Thank you for explaining that. I was under a completely different impression of what density waves were. I thought the theory said that all matter in any given galaxy is evenly distributed. However, there are undetectable "density waves" that intensify the visibility of the objects in the density wave. This, of course would reduce the credibility of the density wave theory down to the level of credibility of other theories such as aether, phlogiston, and God. That is to say if a person makes an observation that they cannot explain then they simply attribute the cause to something they cannot detect. That is not science as it is not observable or testable. However, I think you have given me a much clearer understanding of what the density wave theory actually says. Now it is observable and detectable (theoretically)
Well, if that was what density wave theory actually says, I'd reject it too!
Your street magicians example was a very good one for explaining the position to me. but in my opinion the pedestrians have an ability that the planets do not. That is, they are self propelled.
True, but the analogy still holds since pedestrians are attracted to each other just as stars are attracted to each other - it is merely the source of motive power / kinetic energy that differs.
The real point of difference between my analogy and the density wave theory is that the street magician is an external influence. If my analogy truly reflected the density wave theory, then we would have a spontaneous congregation of fifty people, who then attracted more new crowd members while current crowd members got bored ... but I think as a pedagogical device my example works well enough.
However, now I have a new batch of questions
1) Does the density wave theory predict that objects slow down as they cross the center of the wave? If so, what force prevents them from falling out of orbit?
2) Does the density wave theory predict that objects speed up as they exit the wave? If so what force accelerates them?
3) it appears to me that the density wave theory postulates that the gravity of orbiting bodies affect each other. If the gravity that orbiting bodies exert on each other is negligible (the gravity of the moon slowing down the spin of the earth by 1.7 milliseconds per century due to tidal friction, for example) then we would have a rather elegant answer for the cause of the spiral shape. That is, everything is traveling at the speed it is in order to maintain orbit relative 99.999% of the time to the thing it is orbiting. If the density wave theory postulates that the gravity of orbiting bodies affect each other more than .001% to create a density wave, what prevents them from pulling each other out of orbit? especially if they are capable of pulling the planets of neighboring solar systems out of orbit.

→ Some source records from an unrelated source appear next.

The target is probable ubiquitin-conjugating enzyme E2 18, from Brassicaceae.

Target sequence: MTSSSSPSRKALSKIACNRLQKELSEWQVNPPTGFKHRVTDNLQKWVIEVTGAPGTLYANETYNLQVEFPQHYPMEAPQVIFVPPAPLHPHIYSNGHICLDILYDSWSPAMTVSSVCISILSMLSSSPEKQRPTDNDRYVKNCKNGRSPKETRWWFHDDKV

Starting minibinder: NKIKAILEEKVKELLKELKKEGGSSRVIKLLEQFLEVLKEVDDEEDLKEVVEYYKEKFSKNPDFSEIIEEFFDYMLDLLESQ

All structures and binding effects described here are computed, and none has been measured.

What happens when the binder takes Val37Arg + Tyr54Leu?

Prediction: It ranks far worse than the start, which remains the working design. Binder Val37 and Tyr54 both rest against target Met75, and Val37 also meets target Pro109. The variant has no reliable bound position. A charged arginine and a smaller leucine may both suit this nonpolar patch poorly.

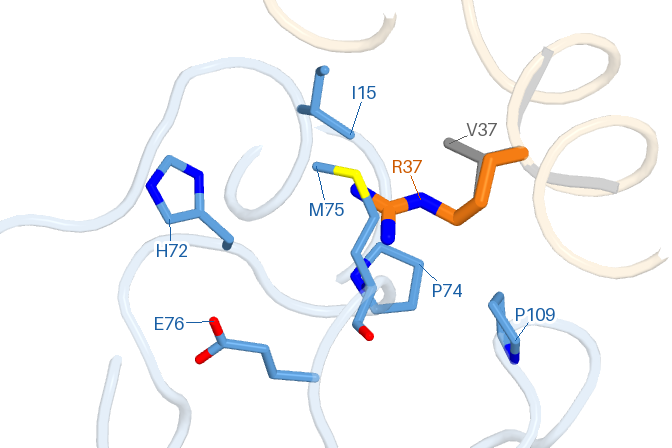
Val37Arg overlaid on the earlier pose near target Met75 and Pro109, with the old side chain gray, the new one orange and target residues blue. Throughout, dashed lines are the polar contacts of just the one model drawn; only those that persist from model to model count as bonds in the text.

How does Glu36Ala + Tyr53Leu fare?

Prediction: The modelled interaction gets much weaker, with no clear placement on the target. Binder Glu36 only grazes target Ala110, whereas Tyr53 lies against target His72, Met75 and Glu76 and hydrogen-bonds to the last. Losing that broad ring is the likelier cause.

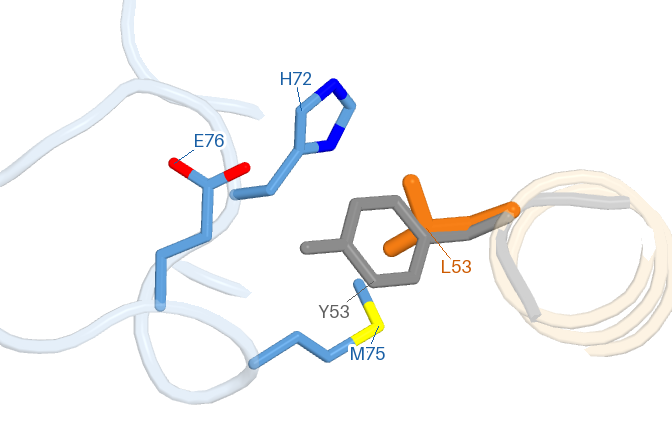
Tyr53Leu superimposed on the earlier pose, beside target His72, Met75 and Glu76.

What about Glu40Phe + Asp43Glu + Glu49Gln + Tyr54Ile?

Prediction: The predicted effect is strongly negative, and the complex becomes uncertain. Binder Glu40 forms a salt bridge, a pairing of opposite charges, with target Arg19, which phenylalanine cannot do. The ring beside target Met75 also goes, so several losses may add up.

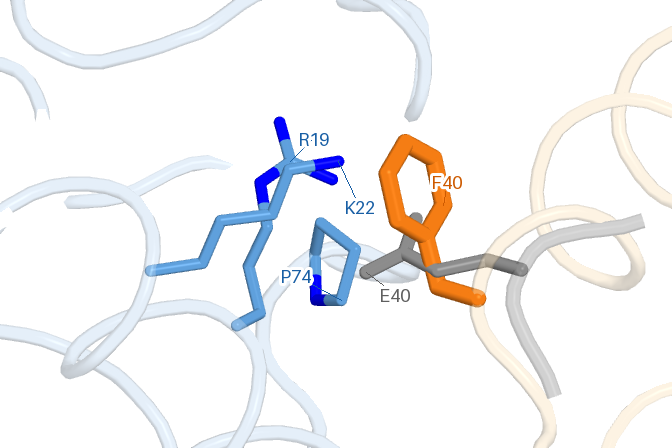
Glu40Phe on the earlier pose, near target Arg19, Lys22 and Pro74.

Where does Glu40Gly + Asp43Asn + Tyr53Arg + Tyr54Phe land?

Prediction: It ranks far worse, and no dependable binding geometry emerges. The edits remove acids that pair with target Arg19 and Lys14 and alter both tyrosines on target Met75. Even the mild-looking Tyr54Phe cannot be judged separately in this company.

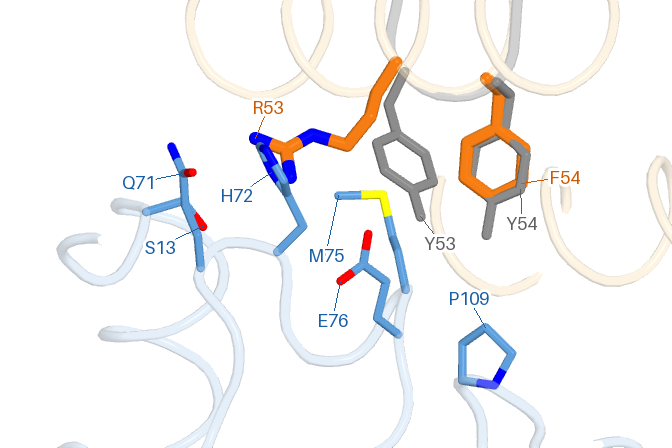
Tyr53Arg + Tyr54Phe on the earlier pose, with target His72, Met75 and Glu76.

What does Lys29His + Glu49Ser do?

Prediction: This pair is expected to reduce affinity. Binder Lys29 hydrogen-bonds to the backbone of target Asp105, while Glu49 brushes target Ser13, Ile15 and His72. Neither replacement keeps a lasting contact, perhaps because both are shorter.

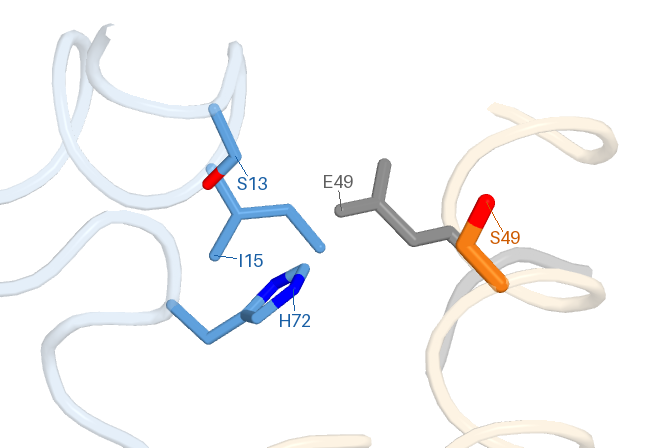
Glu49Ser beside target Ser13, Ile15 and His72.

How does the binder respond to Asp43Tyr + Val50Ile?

In regards to Q3, it is in fact Newton's Law of Gravitation / GR itself that predicts that orbiting objects attract each other gravitationally. What the density wave theory predicts is that these interactions work coherently to produce the arms of spiral galaxies.
I can't exactly answer your other questions, since I'm not an astrophysicist, but I can give you a rough idea of the orders of magnitude involved by considering our Sun.
Our Sun orbits the Galactic Center at a distance of about 8 kiloparsecs (kpc); the Galactic Center harbors a supermassive black hole, Sag A*, which is thought to have a mass of about 2 million solar masses (Ms). By comparison, the closest stars to the Sun are the Alpha Centauri system, which has a mass of about 2 Ms at a distance of 1.3 parsecs (pc).
Now Newton's gravitational law (which should suffice - no need for GR) says that the gravitational force is proportional to the mass of the attractor over the distance squared. (The mass of the sun is the same in each case, so it can be eliminated from the equations.) Now 2 million / (8000)^2 is about the same order of magnitude as 2 / 1.3^2 : the gravitational influence of Sag A* at the Galactic Center is comparable to that of Alpha Centauri, our neighbor in our current density wave.
Of course this is a very crude argument: there is more mass towards the Galactic Center than just Sag A*, and there is more mass in our local arm than just Alpha Centauri. But I hope it gives you an accurate picture of the masses involved, and helps you answer your questions.
(As a comparison, the moon's mass is 0.0123 Earths at about 0.0025 AU, while the Sun's mass is 333,000 Earths at 1 AU. Thus the Moon's influence is (in units of Earths/AU^2) 0.0123 / (.0025)^2, which is about 2,000, which is less than 0.1% of the Sun's gravitational influence of 333,000.)
**edit** wait a minute, if most orbits are elliptical and the spiral shape simply denotes the apogee for all given radii, that might explain it, I will have to think about that though since if that is the case then I can't picture why gravity would have anything to do with it.
Well, gravity keeps them in elliptical orbits, and gravity causes the individual elliptical orbits to correlate with each other.